El enemigo no es Mohamed, es el fondo buitre que no dudará en echarte en cuanto le salgan las cuentas y decida que el portal en el que vives es apto para vivienda turísitica. El enemigo no es Jabari, es el campechano que alienta guerras que tienen lugar a una distancia prudencial, las que están lo suficientemente lejos como para fantasear con su épica pero no oler sus muertos. El enemigo no es Deyanira, es la especiulación inmobiliaria que propicia que nuestros propios vecinos de la Unión Europea, alemanes, franceses, austríacos; colonicen ciudades y pueblos enteros y hagan sentir extranjeros a quienes nacieron allí, pienso en Málaga, Cádiz, Palma de Mallorca, Madrid, Barcelona o Sevilla.

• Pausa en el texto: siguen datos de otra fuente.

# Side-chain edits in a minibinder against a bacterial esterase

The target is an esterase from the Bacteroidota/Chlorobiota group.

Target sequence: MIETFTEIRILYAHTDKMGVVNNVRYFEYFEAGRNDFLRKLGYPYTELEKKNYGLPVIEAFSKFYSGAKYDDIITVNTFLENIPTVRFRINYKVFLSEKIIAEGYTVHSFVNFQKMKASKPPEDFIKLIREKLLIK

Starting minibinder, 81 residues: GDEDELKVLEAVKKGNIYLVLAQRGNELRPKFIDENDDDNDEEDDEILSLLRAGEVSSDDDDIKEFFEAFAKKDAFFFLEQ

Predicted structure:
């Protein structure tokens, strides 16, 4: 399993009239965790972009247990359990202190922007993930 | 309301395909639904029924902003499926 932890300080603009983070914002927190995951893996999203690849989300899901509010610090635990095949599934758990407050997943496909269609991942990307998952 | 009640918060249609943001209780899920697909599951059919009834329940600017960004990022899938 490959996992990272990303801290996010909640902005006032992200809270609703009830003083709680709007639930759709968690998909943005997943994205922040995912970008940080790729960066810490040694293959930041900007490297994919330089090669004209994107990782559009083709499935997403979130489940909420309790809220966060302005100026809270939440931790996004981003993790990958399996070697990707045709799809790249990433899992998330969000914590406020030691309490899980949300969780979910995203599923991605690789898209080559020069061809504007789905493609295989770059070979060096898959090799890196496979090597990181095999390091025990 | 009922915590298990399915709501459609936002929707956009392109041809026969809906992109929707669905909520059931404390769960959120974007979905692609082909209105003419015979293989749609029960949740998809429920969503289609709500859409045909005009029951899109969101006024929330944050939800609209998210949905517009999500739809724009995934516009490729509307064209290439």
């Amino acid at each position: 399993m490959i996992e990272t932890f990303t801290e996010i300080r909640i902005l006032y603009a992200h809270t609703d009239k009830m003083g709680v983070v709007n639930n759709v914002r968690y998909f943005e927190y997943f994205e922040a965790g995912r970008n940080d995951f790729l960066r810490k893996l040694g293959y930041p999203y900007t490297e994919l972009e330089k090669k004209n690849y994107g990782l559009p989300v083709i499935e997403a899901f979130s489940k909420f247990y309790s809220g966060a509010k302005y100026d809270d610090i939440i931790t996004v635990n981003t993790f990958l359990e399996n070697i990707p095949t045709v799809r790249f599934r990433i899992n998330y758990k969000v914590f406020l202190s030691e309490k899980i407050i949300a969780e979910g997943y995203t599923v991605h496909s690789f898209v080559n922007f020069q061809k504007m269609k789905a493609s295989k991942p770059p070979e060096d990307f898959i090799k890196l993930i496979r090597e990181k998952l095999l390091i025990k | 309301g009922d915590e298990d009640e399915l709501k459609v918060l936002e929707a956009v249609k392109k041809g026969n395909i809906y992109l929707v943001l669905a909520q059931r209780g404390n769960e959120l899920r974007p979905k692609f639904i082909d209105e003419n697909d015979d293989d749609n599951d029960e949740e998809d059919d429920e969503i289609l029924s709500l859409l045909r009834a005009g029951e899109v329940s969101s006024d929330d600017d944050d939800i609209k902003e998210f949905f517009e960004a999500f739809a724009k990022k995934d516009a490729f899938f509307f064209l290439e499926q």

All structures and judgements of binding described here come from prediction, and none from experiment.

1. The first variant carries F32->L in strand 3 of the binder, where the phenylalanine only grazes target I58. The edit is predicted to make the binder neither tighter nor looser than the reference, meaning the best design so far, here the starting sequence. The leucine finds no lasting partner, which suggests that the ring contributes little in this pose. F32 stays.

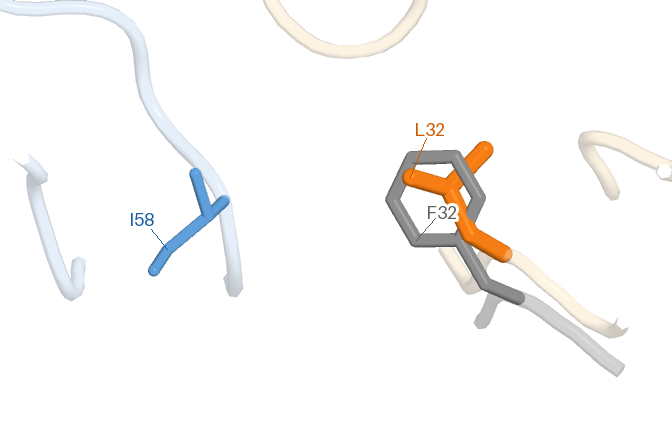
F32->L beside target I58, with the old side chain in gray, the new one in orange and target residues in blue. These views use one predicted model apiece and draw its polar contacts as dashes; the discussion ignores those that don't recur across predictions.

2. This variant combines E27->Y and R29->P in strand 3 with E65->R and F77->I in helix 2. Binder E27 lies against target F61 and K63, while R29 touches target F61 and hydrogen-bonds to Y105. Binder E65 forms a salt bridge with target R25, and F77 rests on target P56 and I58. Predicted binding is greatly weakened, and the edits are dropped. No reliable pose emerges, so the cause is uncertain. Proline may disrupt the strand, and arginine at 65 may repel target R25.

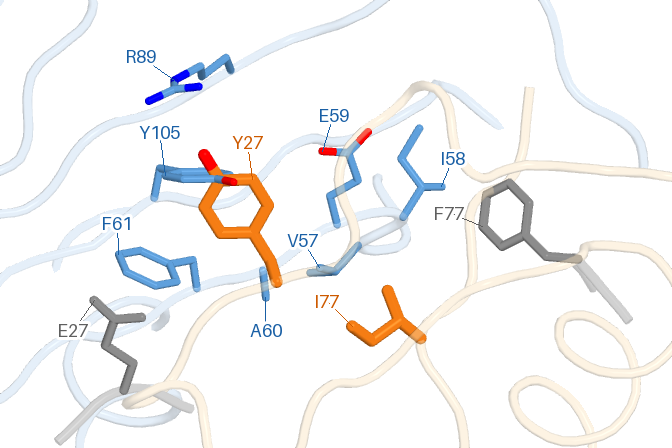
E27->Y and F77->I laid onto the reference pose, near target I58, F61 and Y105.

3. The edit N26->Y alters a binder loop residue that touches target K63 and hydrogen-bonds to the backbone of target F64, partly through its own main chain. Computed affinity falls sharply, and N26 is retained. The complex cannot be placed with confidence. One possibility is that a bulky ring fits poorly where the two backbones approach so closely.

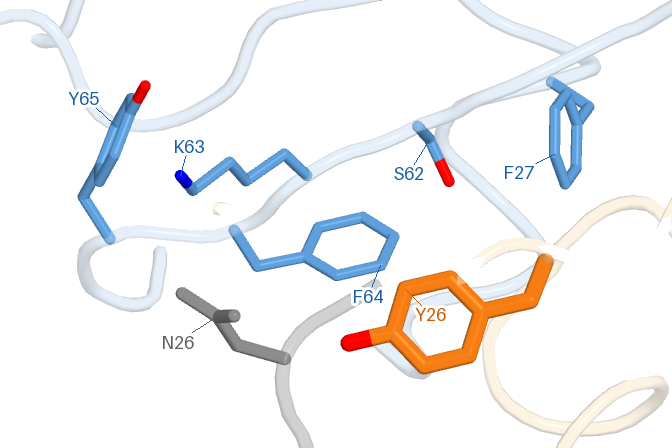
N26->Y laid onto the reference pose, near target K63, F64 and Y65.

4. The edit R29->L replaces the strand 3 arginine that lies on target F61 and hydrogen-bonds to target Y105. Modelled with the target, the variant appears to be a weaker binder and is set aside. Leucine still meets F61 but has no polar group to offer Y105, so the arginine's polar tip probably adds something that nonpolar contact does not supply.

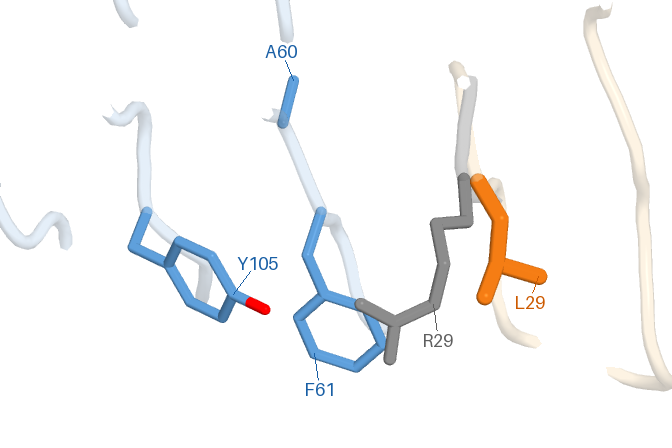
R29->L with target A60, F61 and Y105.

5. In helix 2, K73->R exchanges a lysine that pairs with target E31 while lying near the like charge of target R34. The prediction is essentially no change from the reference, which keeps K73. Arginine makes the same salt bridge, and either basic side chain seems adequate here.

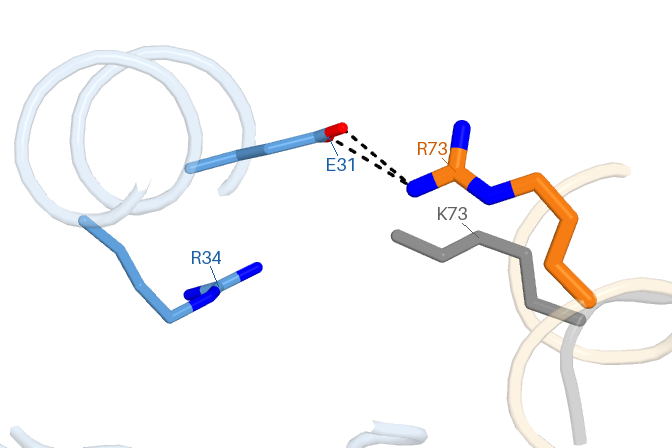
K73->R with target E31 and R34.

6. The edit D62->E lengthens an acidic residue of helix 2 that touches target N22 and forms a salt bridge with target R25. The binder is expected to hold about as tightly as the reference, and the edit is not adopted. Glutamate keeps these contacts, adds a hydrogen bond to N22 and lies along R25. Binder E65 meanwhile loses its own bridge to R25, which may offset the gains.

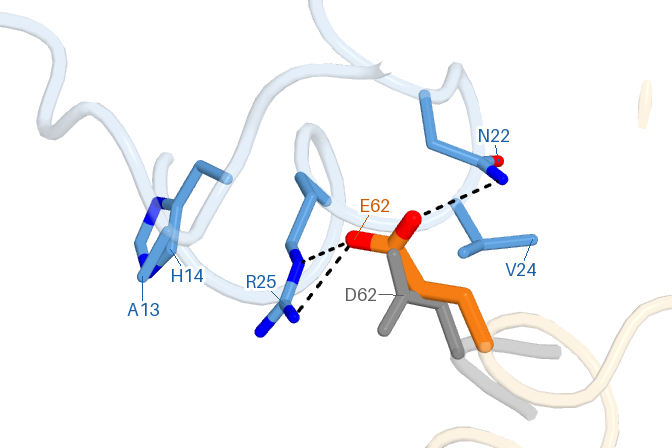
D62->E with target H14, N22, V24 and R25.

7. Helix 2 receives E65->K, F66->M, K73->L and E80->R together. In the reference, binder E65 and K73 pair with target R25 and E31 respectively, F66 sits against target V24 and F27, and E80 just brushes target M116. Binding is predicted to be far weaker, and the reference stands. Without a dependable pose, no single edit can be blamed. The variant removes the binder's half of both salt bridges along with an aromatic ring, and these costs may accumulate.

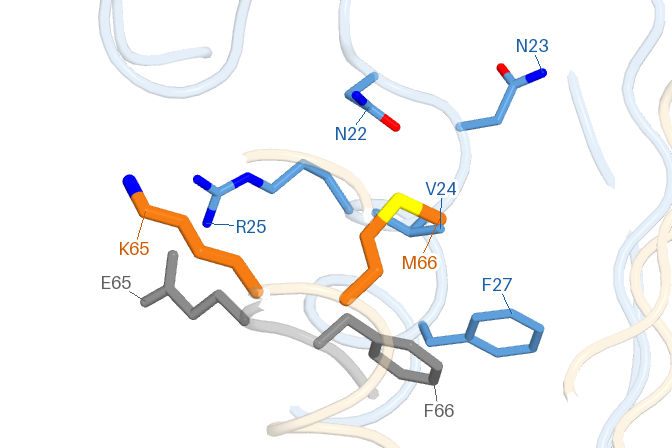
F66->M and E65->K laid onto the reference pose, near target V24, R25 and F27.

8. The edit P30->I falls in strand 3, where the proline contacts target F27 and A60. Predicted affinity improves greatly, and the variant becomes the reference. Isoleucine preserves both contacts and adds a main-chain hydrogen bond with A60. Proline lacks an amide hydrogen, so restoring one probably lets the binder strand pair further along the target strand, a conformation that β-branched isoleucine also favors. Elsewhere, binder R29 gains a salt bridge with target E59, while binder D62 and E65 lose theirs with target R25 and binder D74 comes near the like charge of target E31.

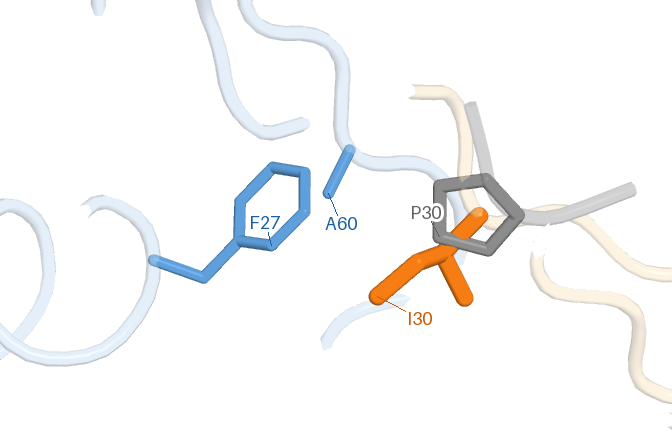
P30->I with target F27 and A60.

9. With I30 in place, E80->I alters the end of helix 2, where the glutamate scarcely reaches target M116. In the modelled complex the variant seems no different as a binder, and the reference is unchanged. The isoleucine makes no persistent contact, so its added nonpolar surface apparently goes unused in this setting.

Los proyectos de ultraderecha, incluido el gurú de Telegram que busca la inmunidad, no van a tener piedad alguna cuando toque vender la plaza, barrio o pueblo que habitamos, la codicia siempre acaba alcanzando lugares impensables y eso no es otra cosa que la mentalidad colonial cuando deja de mirar hacia fuera y decide mirar hacia dentro. La bonanza económica prometida como el vellocino de oro no va a rozar a nadie que lo necesite de verdad. La persona que va a ponerte las cosas más difíciles es la que más grita que va a protegerte porque eres compatriota. El auge de la ultraderecha debe entenderse como un fenómeno cíclico que cambia de aspecto y se adapta a los tiempos que le tocan. En Europa es un mal endémico, autoinmune, crónico, algo que no puede perderse de vista, que no debe dejar de tratarse. ¿Acaso esa sea nuestra verdadera identidad, la de un Dr. Jekyll que debe mantener a raya a Mr. Hyde para no hacer arder el mundo?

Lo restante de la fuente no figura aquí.